• [Records excerpted from a collection]:

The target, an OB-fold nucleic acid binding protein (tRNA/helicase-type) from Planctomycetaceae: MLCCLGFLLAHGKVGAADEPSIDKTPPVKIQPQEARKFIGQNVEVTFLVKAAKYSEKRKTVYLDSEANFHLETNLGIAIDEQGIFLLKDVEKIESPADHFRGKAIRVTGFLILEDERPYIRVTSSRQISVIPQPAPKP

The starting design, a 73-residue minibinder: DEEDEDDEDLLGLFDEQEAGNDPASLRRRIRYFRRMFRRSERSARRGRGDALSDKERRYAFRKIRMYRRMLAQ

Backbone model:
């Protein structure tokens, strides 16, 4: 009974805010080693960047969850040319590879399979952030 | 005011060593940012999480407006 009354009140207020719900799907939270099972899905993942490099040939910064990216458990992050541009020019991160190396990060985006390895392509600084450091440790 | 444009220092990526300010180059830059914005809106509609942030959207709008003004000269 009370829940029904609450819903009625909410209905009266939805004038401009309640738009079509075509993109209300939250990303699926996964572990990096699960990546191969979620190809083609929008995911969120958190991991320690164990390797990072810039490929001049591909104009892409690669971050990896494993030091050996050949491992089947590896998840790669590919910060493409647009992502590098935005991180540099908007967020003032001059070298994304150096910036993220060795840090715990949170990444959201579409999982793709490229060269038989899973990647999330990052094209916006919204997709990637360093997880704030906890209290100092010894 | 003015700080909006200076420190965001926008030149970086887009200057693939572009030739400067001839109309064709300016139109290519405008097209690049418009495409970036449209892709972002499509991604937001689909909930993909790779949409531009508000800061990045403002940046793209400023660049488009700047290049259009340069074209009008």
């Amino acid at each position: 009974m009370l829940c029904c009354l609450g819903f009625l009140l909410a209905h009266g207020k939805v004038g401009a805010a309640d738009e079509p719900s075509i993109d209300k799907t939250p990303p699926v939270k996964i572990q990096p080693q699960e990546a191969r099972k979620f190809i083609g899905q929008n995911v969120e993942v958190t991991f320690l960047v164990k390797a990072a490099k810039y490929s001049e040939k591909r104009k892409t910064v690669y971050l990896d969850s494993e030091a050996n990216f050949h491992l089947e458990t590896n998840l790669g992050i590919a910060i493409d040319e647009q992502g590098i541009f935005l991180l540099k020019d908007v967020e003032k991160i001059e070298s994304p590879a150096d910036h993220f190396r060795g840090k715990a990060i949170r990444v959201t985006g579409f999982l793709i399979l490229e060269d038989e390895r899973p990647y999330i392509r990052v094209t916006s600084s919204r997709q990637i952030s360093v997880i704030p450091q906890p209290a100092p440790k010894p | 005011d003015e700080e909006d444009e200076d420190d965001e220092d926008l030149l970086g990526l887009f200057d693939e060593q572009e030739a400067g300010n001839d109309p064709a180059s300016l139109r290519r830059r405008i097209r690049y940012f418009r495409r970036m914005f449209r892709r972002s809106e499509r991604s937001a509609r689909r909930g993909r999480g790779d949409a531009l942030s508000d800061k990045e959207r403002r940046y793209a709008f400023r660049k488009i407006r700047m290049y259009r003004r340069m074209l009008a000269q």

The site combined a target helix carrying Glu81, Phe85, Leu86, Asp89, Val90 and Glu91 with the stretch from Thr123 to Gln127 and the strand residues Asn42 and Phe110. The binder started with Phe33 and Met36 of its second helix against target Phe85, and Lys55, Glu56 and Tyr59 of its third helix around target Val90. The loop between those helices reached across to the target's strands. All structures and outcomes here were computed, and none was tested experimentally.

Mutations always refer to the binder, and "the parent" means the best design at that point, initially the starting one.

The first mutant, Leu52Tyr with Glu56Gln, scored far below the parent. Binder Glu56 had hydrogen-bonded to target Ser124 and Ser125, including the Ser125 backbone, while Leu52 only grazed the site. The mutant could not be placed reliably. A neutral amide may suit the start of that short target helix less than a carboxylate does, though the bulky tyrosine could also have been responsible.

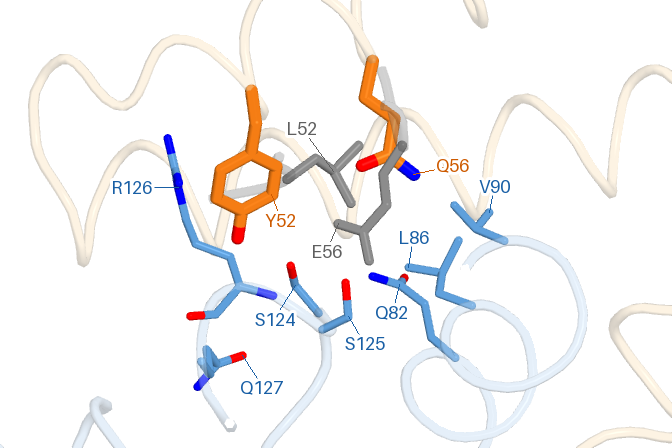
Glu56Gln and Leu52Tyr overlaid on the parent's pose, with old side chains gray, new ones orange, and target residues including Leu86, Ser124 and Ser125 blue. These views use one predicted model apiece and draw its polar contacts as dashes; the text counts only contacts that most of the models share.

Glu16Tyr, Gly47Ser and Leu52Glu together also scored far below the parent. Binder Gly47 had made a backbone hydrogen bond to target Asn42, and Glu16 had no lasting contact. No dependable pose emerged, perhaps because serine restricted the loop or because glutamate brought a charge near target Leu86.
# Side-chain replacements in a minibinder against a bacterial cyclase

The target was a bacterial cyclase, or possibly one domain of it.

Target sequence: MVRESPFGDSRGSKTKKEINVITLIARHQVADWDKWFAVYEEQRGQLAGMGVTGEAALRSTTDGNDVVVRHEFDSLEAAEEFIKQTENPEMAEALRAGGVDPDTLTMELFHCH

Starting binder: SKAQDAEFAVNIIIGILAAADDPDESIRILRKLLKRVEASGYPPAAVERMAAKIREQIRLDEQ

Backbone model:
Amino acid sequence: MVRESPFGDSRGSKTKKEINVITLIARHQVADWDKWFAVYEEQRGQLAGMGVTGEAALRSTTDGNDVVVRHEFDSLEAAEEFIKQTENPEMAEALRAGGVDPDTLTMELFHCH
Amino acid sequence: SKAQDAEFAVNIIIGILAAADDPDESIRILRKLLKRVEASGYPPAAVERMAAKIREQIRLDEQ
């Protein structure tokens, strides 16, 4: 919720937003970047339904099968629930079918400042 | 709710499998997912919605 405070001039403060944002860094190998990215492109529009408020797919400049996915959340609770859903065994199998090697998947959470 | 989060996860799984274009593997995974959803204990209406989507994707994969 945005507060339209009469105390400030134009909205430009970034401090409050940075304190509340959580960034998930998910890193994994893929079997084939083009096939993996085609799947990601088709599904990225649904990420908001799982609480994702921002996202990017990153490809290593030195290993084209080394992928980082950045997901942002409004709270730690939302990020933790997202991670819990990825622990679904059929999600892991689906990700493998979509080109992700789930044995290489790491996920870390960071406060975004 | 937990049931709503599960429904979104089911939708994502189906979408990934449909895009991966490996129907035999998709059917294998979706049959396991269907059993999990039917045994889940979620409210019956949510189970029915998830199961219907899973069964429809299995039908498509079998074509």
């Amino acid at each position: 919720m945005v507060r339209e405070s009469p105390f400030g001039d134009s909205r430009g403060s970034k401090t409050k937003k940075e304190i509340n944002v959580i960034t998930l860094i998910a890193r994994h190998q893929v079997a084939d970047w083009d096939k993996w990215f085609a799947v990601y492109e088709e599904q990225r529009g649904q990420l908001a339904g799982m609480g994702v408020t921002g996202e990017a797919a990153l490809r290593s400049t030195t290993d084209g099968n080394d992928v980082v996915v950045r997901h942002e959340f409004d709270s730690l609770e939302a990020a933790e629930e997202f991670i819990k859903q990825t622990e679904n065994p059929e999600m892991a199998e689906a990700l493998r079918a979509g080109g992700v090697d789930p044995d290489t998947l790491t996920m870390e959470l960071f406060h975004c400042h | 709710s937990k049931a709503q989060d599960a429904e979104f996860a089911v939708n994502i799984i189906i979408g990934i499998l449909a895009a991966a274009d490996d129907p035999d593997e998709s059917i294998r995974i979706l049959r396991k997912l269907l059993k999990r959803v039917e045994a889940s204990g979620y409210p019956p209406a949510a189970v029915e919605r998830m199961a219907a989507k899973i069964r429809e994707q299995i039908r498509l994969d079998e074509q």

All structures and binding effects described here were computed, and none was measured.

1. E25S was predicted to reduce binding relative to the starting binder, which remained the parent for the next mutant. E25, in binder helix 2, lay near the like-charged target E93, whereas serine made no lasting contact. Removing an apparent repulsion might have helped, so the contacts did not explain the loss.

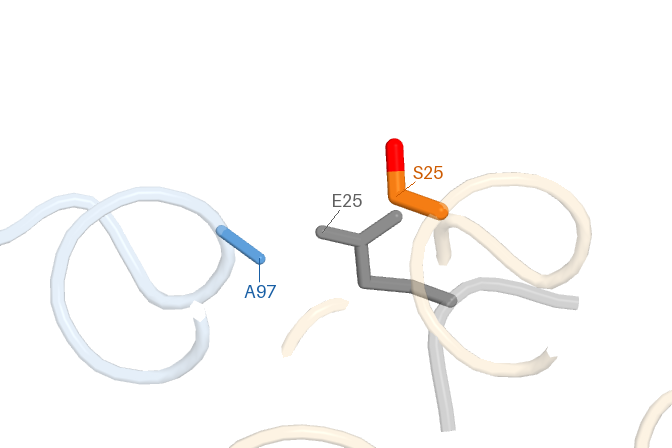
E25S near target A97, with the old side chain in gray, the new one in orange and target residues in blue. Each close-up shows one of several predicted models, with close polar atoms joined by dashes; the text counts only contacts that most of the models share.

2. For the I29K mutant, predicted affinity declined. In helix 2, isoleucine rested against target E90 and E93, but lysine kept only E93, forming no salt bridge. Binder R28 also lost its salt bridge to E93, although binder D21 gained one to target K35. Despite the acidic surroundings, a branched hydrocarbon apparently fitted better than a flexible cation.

• [PROBLEM TO SOLVE]:
Where does the string "minibinder" appear in the records? Copy every line that holds it.

• [EXERCISE SOLUTION]:
The starting design, a 73-residue minibinder: DEEDEDDEDLLGLFDEQEAGNDPASLRRRIRYFRRMFRRSERSARRGRGDALSDKERRYAFRKIRMYRRMLAQ
# Side-chain replacements in a minibinder against a bacterial cyclase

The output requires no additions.